During the hearing there was argument from Mr Selemani that convictions based on a trap are not safe and should not be upheld. To that end he cited the case of R v Clever 1967 RLR 247. This case can however be distinguished from the present case as the conviction is not based on the evidence of the trap alone, but there was overwhelming evidence other than that of the trap. In fact, from the appellant’s own testimony, he does not dispute having sourced the $1 000 from the complainant nor being found in possession of the marked currency.

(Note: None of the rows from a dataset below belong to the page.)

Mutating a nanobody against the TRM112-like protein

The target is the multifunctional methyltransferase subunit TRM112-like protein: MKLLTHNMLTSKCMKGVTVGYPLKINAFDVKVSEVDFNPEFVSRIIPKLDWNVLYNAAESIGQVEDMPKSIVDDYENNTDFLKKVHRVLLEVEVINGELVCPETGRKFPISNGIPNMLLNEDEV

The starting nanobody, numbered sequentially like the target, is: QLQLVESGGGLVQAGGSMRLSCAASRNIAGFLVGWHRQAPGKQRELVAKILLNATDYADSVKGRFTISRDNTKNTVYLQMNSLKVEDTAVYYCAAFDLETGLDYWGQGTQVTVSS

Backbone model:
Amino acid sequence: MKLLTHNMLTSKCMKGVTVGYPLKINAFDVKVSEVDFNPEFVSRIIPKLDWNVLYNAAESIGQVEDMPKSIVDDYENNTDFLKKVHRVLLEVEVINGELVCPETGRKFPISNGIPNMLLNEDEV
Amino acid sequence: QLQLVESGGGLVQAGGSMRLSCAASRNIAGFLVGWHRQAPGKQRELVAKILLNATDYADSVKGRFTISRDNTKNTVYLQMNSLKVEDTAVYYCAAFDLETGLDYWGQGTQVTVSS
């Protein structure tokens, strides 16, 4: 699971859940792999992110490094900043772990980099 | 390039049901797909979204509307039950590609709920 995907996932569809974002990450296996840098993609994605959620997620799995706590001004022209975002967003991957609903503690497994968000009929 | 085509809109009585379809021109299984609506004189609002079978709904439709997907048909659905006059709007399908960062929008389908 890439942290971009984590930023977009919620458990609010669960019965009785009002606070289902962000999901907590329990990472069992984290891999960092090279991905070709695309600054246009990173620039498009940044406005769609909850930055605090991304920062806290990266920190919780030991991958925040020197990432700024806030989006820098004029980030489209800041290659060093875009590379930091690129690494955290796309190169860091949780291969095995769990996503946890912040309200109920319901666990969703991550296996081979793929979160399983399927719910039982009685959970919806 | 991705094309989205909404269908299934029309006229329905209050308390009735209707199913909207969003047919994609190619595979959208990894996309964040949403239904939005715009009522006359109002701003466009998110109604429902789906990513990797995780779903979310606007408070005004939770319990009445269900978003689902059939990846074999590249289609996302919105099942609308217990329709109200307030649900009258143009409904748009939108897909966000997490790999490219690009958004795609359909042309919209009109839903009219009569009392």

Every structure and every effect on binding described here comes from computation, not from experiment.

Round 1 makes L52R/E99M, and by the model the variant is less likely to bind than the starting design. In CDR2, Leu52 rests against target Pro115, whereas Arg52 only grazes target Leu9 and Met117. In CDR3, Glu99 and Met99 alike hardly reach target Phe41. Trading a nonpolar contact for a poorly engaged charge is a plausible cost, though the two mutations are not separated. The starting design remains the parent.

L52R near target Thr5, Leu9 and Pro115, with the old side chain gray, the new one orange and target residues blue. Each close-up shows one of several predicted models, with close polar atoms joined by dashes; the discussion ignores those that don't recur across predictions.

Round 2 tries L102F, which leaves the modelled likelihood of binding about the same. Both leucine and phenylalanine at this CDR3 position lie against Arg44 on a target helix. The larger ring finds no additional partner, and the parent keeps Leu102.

In our view therefore the appeal against conviction has no merit.
Turning to the issue of sentence, it was submitted on the appellant’s behalf that the trial court had paid lip service to the mitigatory factors of the case and that if they had been properly taken into account, the court a quo should have imposed a non-custodial sentence.
Mr Nemadire argued very persuasively that the trial court took into account all the factors before it and imposed an appropriate sentence. An examination of case law shows that the courts have, over the years, always viewed corruption with abhorrence particularly when it has related to police officers or people in the employment of the State. This has been reflected in the sentences which have been meted out.
This case is particularly aggravated because the appellant brazenly took into his possession and destroyed the blood samples of the complainant, thereby destroying the evidence for the drunken driving charge. To date the complainant has not been tried for the offence. The accused thereafter persistently and aggressively pursued the complainant, demanding the $1 000, and on one occasion asked for the complainant’s motor vehicle. Such behaviour in our view can only be curbed by imposing deterrent sentences. In the case of Attorney General of Zimbabwe v Bryan Johnsen & Patrick Maganja SC 119-98 GUBBAY CJ said about the approach to sentencing on conviction of corruption:
“Where the offender is a police officer or agent of the State, a custodial punishment is called for unless there are cogent reasons which indicate the contrary.”
The courts have taken this position in relation to offences involving corruption because corruption is difficult to detect by its very nature. In S v Ngara 1987 (1) ZLR 91 (SC) the court said –
“Any form of corruption resorted to by government servants, especially police officers whose duty it is to uphold the law and by their conduct set an example of impeccable honesty and integrity, is rightly viewed by the courts with abhorrence.”
In S v Choba SC 114-92 the appellant solicited a bribe of $135 from the complainant in order to drop the charges and he was sentenced to 12 months imprisonment with 2 months suspended. In Siwawa v S SC 195-95 the Supreme Court confirmed the sentence of 12 months imprisonment with 5 months suspended where the appellant had solicited a bribe of $2 000 from an accused person promising to destroy his docket.
We have found nothing, on the papers before us to persuade us to change the approach which has been taken by the courts in previous cases nor found any misdirection by the court a quo.
Accordingly the appeal against both conviction and sentence is dismissed.
Omerjee J agrees.
Messrs Gonese & Ndlovu, applicant’ legal practitioners.
The Attorney-General’s Office, respondent’s legal practitioners.